**** INFORMATION PROVIDED

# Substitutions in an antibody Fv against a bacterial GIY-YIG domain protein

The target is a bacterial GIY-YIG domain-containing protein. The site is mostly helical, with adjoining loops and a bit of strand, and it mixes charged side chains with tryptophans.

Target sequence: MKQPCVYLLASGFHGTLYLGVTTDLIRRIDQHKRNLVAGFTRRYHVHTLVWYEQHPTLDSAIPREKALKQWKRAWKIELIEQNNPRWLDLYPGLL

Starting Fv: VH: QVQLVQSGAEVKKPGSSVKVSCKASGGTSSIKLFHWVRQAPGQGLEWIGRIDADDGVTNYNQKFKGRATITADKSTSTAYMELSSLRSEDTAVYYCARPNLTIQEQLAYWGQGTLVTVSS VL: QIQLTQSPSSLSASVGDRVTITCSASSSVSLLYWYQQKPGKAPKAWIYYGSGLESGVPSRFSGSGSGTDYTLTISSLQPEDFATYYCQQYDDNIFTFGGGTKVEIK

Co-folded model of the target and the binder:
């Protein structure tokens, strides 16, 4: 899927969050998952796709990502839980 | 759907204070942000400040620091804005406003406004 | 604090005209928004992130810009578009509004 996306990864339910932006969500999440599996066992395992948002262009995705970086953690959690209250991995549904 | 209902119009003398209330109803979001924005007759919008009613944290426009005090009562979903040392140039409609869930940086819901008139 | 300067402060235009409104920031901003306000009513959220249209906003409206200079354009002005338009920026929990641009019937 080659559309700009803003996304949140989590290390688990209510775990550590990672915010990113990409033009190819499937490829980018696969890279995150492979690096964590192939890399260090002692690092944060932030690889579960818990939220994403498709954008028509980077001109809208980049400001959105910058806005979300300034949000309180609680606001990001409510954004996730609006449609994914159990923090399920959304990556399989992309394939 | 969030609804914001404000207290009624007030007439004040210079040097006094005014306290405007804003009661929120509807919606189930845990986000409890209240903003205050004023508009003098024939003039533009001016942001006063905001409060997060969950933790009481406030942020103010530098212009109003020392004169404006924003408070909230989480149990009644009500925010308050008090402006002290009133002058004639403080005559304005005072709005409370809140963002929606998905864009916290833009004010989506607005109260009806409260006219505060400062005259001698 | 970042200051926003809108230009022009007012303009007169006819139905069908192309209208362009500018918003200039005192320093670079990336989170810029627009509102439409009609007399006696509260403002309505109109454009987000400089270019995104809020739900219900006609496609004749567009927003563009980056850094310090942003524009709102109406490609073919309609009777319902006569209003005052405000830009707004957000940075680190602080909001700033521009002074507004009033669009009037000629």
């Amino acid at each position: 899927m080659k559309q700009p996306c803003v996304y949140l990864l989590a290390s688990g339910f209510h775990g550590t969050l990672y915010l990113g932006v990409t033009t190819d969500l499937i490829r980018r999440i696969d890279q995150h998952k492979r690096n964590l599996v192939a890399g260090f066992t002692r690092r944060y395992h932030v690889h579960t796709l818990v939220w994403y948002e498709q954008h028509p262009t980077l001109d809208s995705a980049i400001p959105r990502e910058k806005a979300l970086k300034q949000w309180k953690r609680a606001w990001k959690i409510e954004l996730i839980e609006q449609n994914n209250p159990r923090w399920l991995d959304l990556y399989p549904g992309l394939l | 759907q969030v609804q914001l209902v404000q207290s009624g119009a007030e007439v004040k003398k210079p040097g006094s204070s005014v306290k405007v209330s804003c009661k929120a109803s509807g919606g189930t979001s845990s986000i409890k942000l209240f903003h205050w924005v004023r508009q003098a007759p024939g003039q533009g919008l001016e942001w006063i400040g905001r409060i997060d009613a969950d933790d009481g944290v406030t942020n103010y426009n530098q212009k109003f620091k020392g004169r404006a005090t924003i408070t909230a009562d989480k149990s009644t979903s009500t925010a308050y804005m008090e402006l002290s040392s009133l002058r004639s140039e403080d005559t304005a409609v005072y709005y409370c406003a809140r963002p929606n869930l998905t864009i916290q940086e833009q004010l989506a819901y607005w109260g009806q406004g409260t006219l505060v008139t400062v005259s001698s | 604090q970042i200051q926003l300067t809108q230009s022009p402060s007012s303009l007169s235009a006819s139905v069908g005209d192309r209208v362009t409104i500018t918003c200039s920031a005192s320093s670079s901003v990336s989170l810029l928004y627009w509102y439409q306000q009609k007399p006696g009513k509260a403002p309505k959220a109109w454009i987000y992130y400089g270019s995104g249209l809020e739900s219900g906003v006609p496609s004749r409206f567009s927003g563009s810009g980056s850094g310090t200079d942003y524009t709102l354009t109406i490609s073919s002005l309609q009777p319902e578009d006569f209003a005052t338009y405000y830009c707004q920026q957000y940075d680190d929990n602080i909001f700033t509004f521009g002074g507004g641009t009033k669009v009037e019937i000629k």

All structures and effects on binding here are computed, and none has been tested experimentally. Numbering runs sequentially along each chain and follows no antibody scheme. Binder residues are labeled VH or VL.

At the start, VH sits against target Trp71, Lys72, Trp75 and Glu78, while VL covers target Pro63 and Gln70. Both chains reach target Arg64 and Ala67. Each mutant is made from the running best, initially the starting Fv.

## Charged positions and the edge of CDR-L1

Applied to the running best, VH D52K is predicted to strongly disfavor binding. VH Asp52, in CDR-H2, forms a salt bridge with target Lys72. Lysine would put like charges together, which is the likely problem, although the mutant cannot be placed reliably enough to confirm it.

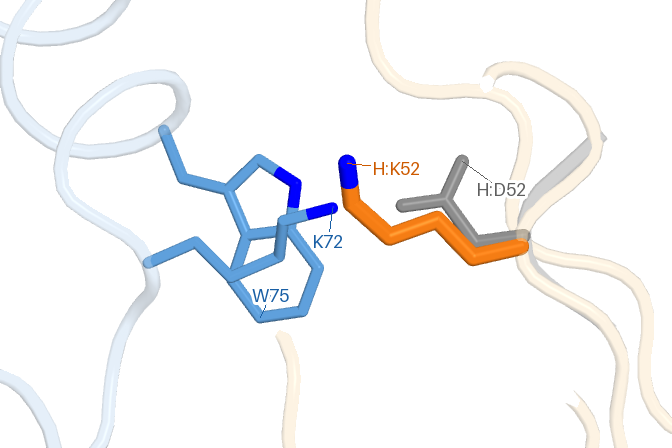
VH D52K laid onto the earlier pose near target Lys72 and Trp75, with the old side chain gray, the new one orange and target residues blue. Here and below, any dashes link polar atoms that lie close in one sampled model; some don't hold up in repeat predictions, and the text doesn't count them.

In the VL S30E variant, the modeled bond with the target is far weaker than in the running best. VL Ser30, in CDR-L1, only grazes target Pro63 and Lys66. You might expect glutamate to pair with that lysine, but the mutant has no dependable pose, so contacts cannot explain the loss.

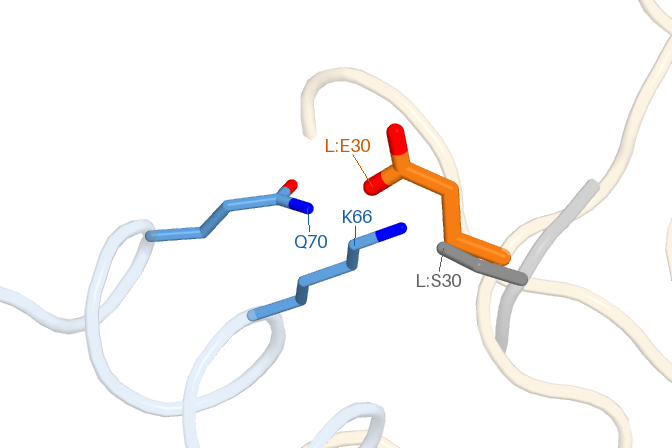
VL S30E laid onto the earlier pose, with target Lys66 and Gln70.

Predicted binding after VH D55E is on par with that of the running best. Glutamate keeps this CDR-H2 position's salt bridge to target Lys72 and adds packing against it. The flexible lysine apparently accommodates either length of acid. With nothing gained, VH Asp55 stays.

********

* WORK TO COMPLETE
Once you reach the line that holds "VL S30E laid", print it and every line after it through the end of the records, word for word.

* COMPLETED EXERCISE
VL S30E laid onto the earlier pose, with target Lys66 and Gln70.

Predicted binding after VH D55E is on par with that of the running best. Glutamate keeps this CDR-H2 position's salt bridge to target Lys72 and adds packing against it. The flexible lysine apparently accommodates either length of acid. With nothing gained, VH Asp55 stays.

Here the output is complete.